(BRIEF) Images should be omitted while the rest of the data is duplicated exactly.

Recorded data
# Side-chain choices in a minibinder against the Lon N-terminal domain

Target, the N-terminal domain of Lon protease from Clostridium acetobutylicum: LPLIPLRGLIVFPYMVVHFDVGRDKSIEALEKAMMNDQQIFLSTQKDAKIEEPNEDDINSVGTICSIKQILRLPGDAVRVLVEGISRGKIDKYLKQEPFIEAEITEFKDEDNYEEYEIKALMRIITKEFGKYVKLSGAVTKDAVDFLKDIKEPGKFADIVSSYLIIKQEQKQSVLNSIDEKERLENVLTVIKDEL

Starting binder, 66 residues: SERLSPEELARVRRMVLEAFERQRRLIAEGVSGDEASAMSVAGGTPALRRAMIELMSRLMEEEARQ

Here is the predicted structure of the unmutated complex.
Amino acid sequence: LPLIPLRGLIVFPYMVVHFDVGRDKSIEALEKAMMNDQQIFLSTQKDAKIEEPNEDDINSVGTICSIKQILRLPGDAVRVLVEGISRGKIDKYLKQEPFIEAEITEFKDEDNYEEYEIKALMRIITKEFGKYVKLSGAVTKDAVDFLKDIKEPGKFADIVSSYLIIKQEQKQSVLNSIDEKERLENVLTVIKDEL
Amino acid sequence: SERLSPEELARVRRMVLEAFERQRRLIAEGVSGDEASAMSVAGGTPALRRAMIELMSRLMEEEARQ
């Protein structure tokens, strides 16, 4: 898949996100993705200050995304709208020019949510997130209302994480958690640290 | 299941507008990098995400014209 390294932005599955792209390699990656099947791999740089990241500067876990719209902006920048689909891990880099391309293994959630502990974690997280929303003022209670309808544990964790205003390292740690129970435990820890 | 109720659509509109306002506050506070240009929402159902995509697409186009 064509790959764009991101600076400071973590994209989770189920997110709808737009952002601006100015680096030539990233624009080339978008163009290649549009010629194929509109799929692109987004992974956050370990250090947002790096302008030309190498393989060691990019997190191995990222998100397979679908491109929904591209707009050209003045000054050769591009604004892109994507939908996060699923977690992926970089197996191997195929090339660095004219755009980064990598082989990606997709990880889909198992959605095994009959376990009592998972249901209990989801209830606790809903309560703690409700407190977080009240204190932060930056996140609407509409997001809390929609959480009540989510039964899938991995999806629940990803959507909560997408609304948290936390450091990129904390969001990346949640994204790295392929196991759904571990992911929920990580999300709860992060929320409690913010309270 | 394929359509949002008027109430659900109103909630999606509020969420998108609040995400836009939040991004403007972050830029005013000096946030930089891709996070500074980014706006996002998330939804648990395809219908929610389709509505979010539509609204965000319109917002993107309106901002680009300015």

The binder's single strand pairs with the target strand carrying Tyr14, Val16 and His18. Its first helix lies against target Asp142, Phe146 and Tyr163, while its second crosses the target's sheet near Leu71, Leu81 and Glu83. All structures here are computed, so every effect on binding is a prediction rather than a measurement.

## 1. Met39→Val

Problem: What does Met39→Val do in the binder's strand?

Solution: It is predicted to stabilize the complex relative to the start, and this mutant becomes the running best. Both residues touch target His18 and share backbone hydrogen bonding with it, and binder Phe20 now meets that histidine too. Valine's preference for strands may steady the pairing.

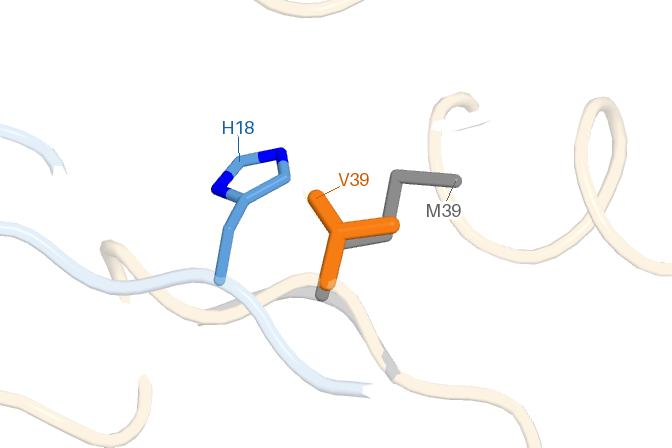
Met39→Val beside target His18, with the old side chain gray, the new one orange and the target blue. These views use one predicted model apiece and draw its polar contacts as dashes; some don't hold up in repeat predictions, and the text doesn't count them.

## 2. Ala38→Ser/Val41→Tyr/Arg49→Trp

(ANSWER BELOW)
# Side-chain choices in a minibinder against the Lon N-terminal domain

Target, the N-terminal domain of Lon protease from Clostridium acetobutylicum: LPLIPLRGLIVFPYMVVHFDVGRDKSIEALEKAMMNDQQIFLSTQKDAKIEEPNEDDINSVGTICSIKQILRLPGDAVRVLVEGISRGKIDKYLKQEPFIEAEITEFKDEDNYEEYEIKALMRIITKEFGKYVKLSGAVTKDAVDFLKDIKEPGKFADIVSSYLIIKQEQKQSVLNSIDEKERLENVLTVIKDEL

Starting binder, 66 residues: SERLSPEELARVRRMVLEAFERQRRLIAEGVSGDEASAMSVAGGTPALRRAMIELMSRLMEEEARQ

Here is the predicted structure of the unmutated complex.
Amino acid sequence: LPLIPLRGLIVFPYMVVHFDVGRDKSIEALEKAMMNDQQIFLSTQKDAKIEEPNEDDINSVGTICSIKQILRLPGDAVRVLVEGISRGKIDKYLKQEPFIEAEITEFKDEDNYEEYEIKALMRIITKEFGKYVKLSGAVTKDAVDFLKDIKEPGKFADIVSSYLIIKQEQKQSVLNSIDEKERLENVLTVIKDEL
Amino acid sequence: SERLSPEELARVRRMVLEAFERQRRLIAEGVSGDEASAMSVAGGTPALRRAMIELMSRLMEEEARQ
């Protein structure tokens, strides 16, 4: 898949996100993705200050995304709208020019949510997130209302994480958690640290 | 299941507008990098995400014209 390294932005599955792209390699990656099947791999740089990241500067876990719209902006920048689909891990880099391309293994959630502990974690997280929303003022209670309808544990964790205003390292740690129970435990820890 | 109720659509509109306002506050506070240009929402159902995509697409186009 064509790959764009991101600076400071973590994209989770189920997110709808737009952002601006100015680096030539990233624009080339978008163009290649549009010629194929509109799929692109987004992974956050370990250090947002790096302008030309190498393989060691990019997190191995990222998100397979679908491109929904591209707009050209003045000054050769591009604004892109994507939908996060699923977690992926970089197996191997195929090339660095004219755009980064990598082989990606997709990880889909198992959605095994009959376990009592998972249901209990989801209830606790809903309560703690409700407190977080009240204190932060930056996140609407509409997001809390929609959480009540989510039964899938991995999806629940990803959507909560997408609304948290936390450091990129904390969001990346949640994204790295392929196991759904571990992911929920990580999300709860992060929320409690913010309270 | 394929359509949002008027109430659900109103909630999606509020969420998108609040995400836009939040991004403007972050830029005013000096946030930089891709996070500074980014706006996002998330939804648990395809219908929610389709509505979010539509609204965000319109917002993107309106901002680009300015």

The binder's single strand pairs with the target strand carrying Tyr14, Val16 and His18. Its first helix lies against target Asp142, Phe146 and Tyr163, while its second crosses the target's sheet near Leu71, Leu81 and Glu83. All structures here are computed, so every effect on binding is a prediction rather than a measurement.

## 1. Met39→Val

Problem: What does Met39→Val do in the binder's strand?

Solution: It is predicted to stabilize the complex relative to the start, and this mutant becomes the running best. Both residues touch target His18 and share backbone hydrogen bonding with it, and binder Phe20 now meets that histidine too. Valine's preference for strands may steady the pairing.

Met39→Val beside target His18, with the old side chain gray, the new one orange and the target blue. These views use one predicted model apiece and draw its polar contacts as dashes; some don't hold up in repeat predictions, and the text doesn't count them.

## 2. Ala38→Ser/Val41→Tyr/Arg49→Trp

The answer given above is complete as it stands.